• [YOUR OBJECTIVE] All that is wanted is how many lines in the records below include the string "SinR".

• [DATA PROVIDED]
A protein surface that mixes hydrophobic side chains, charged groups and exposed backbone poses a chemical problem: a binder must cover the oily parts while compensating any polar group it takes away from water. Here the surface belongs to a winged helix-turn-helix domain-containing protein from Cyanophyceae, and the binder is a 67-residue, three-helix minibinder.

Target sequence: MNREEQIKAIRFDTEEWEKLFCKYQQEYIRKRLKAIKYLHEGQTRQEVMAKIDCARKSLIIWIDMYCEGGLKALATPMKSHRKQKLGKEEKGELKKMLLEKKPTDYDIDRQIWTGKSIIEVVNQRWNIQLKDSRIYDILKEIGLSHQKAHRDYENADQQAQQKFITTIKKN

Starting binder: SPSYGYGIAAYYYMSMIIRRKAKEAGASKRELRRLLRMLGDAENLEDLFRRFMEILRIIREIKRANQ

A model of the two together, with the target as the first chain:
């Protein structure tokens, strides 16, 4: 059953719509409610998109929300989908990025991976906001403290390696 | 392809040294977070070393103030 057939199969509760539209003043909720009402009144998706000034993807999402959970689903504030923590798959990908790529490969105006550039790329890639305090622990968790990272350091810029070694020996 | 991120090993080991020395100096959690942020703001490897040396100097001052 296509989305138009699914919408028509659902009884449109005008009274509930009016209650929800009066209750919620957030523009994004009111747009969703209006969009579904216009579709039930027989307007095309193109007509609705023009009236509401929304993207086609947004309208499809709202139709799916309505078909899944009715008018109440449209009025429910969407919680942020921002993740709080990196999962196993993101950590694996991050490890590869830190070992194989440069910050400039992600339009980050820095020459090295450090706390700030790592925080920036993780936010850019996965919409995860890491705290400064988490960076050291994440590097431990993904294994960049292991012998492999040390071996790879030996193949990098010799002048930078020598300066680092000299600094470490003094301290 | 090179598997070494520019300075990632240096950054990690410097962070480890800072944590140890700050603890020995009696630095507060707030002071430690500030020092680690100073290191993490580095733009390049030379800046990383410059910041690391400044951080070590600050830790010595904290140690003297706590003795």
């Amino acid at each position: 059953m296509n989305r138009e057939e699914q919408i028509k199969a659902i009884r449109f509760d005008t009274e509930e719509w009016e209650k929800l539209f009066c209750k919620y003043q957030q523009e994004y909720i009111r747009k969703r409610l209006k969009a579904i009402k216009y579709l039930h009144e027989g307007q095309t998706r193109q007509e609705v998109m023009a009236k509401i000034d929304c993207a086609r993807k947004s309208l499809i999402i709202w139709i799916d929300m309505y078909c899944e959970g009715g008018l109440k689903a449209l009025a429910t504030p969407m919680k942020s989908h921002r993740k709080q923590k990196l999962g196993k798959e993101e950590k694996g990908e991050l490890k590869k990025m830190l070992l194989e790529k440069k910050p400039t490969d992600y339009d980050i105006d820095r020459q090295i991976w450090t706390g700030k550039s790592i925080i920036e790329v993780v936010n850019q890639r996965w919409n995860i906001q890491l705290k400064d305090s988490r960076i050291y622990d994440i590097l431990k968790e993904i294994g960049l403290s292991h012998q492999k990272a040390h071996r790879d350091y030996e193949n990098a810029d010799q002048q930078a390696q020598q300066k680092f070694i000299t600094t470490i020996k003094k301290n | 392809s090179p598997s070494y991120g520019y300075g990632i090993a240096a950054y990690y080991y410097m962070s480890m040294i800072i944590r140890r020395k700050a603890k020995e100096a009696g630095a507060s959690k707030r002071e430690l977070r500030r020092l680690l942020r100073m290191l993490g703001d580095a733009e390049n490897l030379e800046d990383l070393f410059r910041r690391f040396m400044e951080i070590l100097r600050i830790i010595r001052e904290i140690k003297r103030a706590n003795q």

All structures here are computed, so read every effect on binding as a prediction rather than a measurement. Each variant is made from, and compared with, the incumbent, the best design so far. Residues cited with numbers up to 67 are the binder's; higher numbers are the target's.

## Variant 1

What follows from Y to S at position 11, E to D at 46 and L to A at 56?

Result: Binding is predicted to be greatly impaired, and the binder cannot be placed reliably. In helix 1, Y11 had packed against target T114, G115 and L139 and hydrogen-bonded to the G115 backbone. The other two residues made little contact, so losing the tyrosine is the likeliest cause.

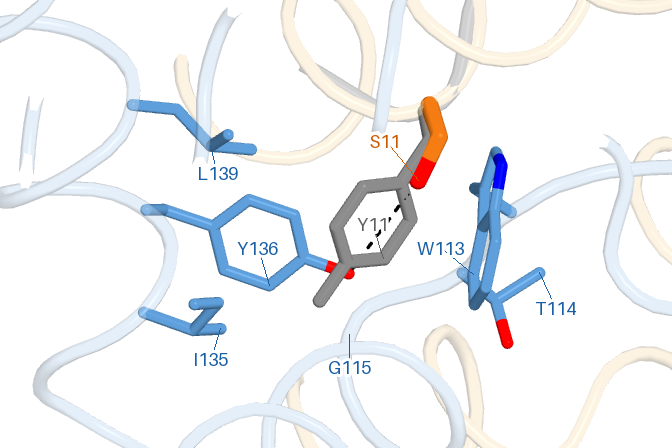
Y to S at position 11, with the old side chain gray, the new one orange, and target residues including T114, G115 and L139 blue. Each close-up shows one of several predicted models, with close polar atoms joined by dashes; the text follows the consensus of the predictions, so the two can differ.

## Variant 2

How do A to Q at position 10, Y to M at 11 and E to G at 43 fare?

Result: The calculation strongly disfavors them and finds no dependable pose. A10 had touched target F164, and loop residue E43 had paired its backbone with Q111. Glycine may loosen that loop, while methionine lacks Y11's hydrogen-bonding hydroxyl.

---

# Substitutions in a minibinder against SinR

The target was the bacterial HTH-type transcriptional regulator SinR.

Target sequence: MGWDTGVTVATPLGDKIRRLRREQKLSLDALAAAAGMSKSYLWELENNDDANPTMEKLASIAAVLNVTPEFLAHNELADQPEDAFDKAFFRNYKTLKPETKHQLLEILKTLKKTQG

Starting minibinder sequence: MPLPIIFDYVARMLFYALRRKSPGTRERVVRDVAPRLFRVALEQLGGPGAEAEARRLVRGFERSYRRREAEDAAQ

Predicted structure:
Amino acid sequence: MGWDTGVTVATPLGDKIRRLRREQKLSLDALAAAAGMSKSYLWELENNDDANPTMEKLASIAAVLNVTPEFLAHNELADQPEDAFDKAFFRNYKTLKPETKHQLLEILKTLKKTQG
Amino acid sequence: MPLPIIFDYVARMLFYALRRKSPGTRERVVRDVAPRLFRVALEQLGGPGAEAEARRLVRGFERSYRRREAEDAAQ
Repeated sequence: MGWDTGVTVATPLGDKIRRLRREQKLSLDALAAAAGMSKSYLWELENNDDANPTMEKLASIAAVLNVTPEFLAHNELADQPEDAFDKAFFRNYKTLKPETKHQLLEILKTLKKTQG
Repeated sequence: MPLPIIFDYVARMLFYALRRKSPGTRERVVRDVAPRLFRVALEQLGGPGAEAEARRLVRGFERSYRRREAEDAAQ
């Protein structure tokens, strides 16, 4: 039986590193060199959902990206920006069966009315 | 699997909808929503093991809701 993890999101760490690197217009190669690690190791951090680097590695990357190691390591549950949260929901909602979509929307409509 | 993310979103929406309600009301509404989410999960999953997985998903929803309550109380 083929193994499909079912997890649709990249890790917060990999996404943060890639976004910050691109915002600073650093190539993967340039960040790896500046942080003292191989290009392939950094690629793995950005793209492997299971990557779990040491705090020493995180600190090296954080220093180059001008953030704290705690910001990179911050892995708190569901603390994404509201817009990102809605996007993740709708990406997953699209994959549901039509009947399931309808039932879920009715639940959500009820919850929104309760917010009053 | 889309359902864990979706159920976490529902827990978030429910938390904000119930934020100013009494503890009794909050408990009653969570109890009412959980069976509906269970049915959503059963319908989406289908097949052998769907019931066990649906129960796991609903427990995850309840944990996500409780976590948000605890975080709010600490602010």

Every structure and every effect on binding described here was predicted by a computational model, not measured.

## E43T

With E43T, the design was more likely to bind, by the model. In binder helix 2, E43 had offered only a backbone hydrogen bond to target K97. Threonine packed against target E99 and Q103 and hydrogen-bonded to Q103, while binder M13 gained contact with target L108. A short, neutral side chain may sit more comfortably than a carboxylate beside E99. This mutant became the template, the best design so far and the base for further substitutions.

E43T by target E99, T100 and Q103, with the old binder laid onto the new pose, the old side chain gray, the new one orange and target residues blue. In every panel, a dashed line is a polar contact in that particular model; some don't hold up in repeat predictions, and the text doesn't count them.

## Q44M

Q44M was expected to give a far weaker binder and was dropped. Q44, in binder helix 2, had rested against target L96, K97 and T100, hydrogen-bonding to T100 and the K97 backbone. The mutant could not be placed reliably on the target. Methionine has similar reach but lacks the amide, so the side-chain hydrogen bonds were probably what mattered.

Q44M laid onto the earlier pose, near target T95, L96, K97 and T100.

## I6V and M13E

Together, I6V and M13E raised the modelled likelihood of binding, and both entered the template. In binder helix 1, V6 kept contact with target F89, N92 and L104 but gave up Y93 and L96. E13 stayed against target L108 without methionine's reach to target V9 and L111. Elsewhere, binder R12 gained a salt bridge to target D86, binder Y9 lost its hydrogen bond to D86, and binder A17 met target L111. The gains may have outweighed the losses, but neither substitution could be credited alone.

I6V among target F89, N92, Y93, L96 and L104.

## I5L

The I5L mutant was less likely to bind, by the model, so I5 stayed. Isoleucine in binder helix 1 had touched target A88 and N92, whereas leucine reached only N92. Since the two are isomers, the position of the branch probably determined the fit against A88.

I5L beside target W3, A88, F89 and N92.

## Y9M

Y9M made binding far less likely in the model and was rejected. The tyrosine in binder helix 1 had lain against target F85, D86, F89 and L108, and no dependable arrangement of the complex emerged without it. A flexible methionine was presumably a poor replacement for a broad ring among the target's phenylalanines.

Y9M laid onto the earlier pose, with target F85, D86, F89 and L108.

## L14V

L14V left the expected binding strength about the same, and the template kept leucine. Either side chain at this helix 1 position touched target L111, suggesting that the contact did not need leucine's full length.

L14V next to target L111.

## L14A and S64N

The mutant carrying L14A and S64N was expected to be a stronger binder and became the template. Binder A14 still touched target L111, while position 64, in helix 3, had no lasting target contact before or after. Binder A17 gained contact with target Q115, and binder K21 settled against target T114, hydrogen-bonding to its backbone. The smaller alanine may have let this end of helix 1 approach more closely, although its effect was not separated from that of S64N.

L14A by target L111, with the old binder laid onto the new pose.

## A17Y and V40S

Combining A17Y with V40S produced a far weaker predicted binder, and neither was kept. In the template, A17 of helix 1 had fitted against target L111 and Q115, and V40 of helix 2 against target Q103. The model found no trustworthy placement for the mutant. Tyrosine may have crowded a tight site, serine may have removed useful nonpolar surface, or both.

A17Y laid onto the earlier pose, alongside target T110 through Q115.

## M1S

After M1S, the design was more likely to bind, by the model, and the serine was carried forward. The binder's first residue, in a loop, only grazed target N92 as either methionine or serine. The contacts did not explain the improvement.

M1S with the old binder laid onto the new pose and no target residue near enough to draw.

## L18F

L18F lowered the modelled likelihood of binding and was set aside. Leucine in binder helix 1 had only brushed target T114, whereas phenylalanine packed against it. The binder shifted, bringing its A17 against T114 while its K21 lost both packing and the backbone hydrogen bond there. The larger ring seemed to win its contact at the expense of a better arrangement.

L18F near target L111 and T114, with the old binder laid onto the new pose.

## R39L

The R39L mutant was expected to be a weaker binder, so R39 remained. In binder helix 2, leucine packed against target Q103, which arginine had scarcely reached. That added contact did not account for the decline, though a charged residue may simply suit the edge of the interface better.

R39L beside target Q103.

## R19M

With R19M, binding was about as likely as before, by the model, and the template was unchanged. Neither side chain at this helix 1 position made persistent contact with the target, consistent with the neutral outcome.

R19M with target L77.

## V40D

• [ANSWER SPACE] 2